2002年修订的日本《特许法》第36条第4款第2项规定了专利申请人的现有技术披露义务:专利申请人在递交申请之日,如果知晓与其申请的发明相关的、至少一件现有技术文献,就必须在专利说明书中披露现有技术文献的标题,但无须向日本特许厅递交现有技术文献的复制件。对于专利申请之时所不知晓的、与发明有关的现有技术文献,申请人需要在专利说明书中申明其理由和后果;如果在专利说明书中未能声明其后果,审查员可以向申请人发布补充通知[4]。申请人收到通知之后,须在指定的期限(60日)内递交书面说明或递交在原专利说明书上增加现有技术文献标题的修正文件。

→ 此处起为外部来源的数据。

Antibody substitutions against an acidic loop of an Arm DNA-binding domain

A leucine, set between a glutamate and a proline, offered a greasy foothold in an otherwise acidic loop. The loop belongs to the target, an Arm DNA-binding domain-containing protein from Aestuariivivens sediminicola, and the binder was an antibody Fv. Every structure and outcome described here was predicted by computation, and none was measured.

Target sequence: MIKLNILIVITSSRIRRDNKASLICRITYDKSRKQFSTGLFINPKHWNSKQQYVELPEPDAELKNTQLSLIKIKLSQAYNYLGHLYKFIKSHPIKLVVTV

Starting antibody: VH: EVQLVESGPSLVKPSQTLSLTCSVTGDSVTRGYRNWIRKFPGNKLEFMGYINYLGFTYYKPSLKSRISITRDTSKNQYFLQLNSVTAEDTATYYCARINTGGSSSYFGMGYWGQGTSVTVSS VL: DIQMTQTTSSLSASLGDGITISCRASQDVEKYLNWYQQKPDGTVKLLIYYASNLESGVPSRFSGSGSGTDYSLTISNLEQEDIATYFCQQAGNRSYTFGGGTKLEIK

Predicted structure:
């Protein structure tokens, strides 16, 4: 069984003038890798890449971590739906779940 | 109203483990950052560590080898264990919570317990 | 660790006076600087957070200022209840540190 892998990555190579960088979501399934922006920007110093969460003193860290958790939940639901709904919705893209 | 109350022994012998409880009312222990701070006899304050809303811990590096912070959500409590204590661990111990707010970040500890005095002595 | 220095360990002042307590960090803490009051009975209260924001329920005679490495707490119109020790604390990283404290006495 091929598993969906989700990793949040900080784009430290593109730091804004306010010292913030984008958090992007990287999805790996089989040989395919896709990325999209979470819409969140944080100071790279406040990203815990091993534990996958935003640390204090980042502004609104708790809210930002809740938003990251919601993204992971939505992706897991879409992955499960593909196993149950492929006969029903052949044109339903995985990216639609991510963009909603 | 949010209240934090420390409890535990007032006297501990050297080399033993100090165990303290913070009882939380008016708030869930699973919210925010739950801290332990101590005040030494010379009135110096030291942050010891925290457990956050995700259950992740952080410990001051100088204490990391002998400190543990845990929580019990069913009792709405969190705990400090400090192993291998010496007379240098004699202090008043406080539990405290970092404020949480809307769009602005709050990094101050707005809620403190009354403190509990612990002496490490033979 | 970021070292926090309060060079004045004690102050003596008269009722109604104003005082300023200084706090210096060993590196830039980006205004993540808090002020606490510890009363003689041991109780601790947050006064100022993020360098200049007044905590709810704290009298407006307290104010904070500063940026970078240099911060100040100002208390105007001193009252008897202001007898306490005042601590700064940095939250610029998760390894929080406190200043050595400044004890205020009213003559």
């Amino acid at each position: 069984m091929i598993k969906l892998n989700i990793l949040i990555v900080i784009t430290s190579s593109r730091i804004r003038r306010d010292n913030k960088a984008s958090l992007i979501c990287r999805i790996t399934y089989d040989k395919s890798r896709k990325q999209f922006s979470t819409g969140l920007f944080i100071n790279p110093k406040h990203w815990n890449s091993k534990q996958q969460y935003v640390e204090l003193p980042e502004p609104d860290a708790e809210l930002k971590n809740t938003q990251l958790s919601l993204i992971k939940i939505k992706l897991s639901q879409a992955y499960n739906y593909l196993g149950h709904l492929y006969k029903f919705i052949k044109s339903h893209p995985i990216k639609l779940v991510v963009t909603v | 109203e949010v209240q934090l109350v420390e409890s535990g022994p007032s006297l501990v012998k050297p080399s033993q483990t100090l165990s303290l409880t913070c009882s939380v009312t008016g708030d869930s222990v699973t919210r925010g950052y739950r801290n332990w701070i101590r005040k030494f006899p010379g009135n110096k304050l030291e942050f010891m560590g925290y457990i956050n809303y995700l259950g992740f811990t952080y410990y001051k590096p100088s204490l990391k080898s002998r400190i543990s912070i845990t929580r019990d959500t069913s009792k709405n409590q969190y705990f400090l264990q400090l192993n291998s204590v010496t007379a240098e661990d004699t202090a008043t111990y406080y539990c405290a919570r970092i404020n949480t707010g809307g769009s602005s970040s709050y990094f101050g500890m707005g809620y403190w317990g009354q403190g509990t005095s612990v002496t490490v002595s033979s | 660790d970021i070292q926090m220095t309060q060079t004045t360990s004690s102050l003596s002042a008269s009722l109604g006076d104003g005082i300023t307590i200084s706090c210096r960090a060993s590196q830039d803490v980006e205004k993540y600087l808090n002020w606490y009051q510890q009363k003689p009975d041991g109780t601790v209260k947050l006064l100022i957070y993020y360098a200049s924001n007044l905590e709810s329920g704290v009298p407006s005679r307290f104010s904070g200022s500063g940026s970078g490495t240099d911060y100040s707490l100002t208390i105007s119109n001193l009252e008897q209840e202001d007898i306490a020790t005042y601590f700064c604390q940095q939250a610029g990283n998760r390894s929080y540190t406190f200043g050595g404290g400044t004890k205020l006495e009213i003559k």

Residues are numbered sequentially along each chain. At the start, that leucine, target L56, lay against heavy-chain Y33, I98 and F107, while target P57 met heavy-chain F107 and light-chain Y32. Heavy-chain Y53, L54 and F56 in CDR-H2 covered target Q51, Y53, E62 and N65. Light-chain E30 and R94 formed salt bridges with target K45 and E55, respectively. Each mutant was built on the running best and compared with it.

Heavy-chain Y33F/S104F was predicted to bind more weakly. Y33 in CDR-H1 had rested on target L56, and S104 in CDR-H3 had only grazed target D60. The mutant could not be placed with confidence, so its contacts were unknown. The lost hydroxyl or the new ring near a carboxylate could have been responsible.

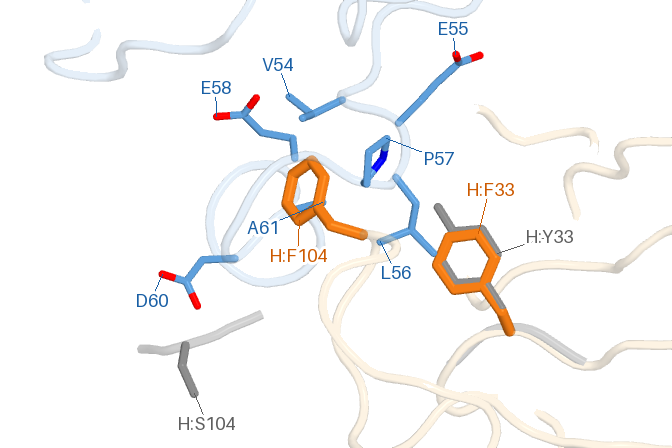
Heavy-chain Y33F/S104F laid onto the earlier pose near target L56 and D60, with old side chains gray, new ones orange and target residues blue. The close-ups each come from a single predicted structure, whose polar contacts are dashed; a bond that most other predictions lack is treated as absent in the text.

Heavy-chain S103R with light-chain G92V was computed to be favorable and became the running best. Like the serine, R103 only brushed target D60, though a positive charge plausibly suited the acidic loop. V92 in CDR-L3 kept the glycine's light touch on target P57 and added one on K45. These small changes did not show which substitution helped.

在日本法下,依该法第49条第5款之规定,未能满足现有技术文献披露义务是驳回专利申请的理由;但该法第123条之规定,并非是专利无效的理由,因为未能履行该义务不属于发明在可专利性方面的实质性缺陷。但是,对于主观上故意隐瞒现有技术等行为,如果构成欺诈的话,依《日本特许法》第197条之规定,通过欺诈行为获得专利或审决的,处3年以下有期徒刑或300万日元以下的罚款。此谓“专利欺诈罪”。其主观上要求具有欺骗他人之故意,并使其陷入错误的违法行为。欺骗行为主要包括捏造事实,例如,没有说明书记载的效果,但以虚假的事实(实施例等),或提供虚假的资料来证明,从而获得专利的授权;也包括故意隐瞒真正的事实之行为。专利欺诈行为导致了专利行政审查中的专利授权结果,而不包括专利司法中的裁决、决定和判定等。在日本“机杼案”中,法院裁定:申请人明知为公知的机械,却说无此种事实,“佯称是被告自己的发明,以欺骗官员”,此类行为构成了专利欺诈罪。{2}660-661
(三)美国模式
美国模式强调专利申请人对专利审查部门承担基于“诚实善意”的信息披露义务。在美国专利申请制度中,申请人及其代理人对美国联邦专利与商标局(PTO)负有诚实善意的义务(duty of candor and goodfaith )。申请人及其代理人在专利审查过程中,须对PTO诚实且毫不保留的告知其所知悉的、对申请案之可专利性具有关键性价值的相关信息[5]。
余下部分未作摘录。